Submitted to: Apidologie
Publication Type: Peer Reviewed Journal
Publication Acceptance Date: 7/20/2020
Publication Date: 12/1/2020
Citation: Bilodeau, A.L., Avalos, A., Danka, R.G. 2020. Genetic diversity of the complementary sex-determiner (csd) gene in two closed breeding stocks of Varroa-resistant honey bees.. Apidologie. 51(6):1125-1132. https://doi.org/10.1007/s13592-020-00790-1.

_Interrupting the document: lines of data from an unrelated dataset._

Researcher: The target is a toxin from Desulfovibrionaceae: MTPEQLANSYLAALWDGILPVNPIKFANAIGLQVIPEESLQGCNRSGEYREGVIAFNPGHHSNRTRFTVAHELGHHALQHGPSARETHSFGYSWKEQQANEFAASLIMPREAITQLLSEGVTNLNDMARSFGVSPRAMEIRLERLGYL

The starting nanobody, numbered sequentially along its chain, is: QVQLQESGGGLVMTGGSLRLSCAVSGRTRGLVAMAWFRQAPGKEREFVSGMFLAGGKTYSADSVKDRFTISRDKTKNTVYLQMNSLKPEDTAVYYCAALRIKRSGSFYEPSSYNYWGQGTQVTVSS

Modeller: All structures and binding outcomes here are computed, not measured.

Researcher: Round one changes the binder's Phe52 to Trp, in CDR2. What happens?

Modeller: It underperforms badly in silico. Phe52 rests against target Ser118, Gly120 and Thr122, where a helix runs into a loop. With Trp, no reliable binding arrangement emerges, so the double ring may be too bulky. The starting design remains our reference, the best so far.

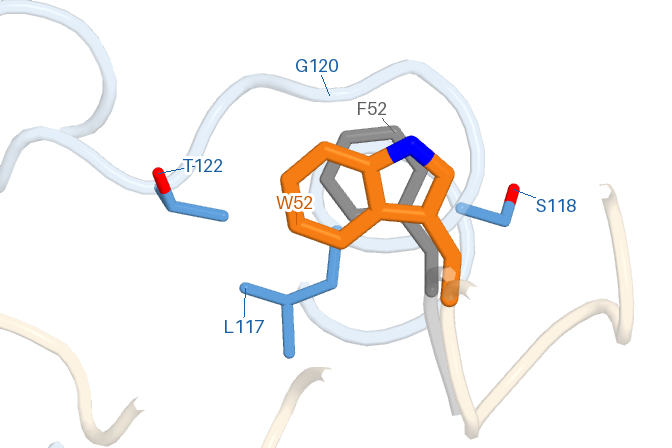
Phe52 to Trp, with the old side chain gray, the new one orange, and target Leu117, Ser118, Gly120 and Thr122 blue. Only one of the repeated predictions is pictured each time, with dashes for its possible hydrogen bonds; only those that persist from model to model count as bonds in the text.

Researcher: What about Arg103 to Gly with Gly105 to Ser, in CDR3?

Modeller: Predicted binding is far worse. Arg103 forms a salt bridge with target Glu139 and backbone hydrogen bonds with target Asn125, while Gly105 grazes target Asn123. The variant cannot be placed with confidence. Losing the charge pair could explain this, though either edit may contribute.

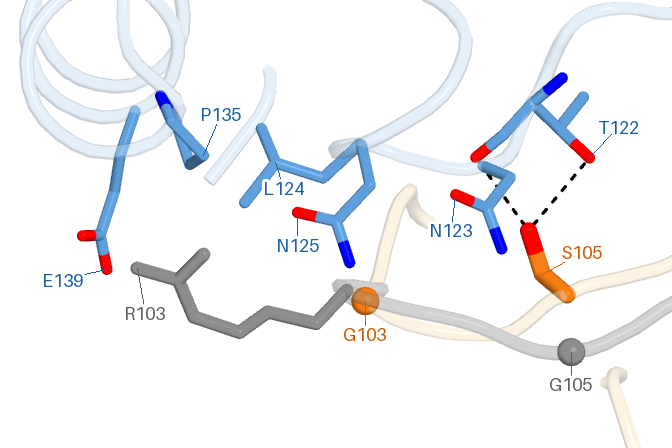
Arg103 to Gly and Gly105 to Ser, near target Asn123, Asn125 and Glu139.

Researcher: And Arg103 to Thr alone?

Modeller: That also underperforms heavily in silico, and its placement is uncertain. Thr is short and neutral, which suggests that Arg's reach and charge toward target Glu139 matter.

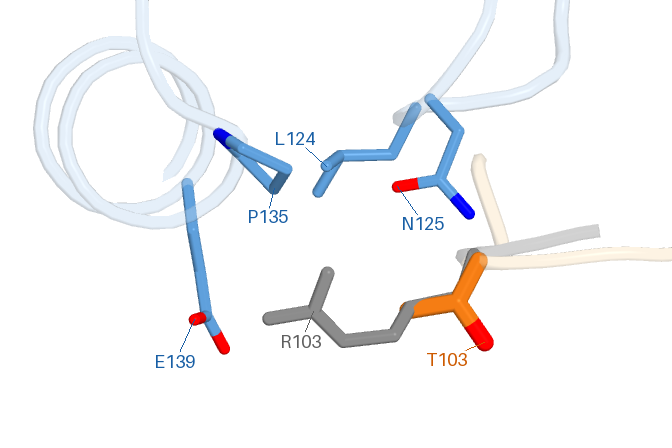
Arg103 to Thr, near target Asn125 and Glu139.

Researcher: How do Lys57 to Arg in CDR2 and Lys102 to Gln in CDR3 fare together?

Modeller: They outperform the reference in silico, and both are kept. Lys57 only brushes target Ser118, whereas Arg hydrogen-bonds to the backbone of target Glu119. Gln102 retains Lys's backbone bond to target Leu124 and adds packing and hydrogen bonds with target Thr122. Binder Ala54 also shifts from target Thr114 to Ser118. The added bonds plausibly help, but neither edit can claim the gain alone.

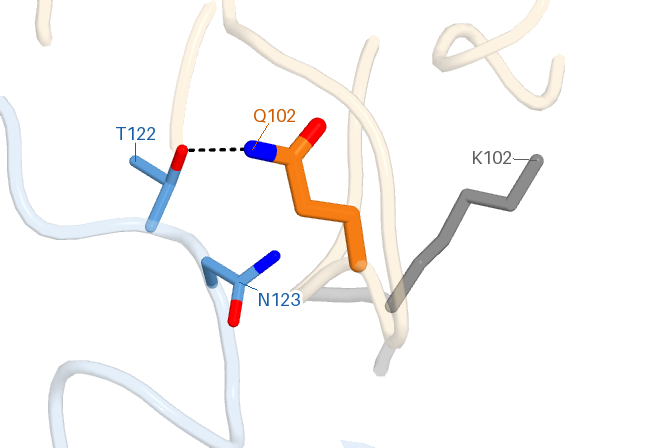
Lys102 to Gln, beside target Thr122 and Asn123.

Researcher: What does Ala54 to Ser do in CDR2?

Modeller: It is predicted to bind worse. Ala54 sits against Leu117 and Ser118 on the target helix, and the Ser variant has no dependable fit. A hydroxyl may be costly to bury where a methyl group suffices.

Interpretive Summary: Low genetic diversity, in particular at the complementary sex determiner (csd) locus, can be catastrophic to honey bee populations. Breeding programs that use closed mating systems are particularly vulnerable because of the increased risk, of inbreeding. In this study we examine genetic diversity within csd in two stocks bred for resistance to Varroa destructor: Pol-line and Hilo, both of which use closed mating systems. We found that diversity levels were comparable to those in other closed breeding populations as well as other open-mated populations of Apis mellifera. We did find the distinct patterns of allele distribution between the stocks suggesting of the beginning of divergence and recommend periodic monitoring of csd diversity going forward.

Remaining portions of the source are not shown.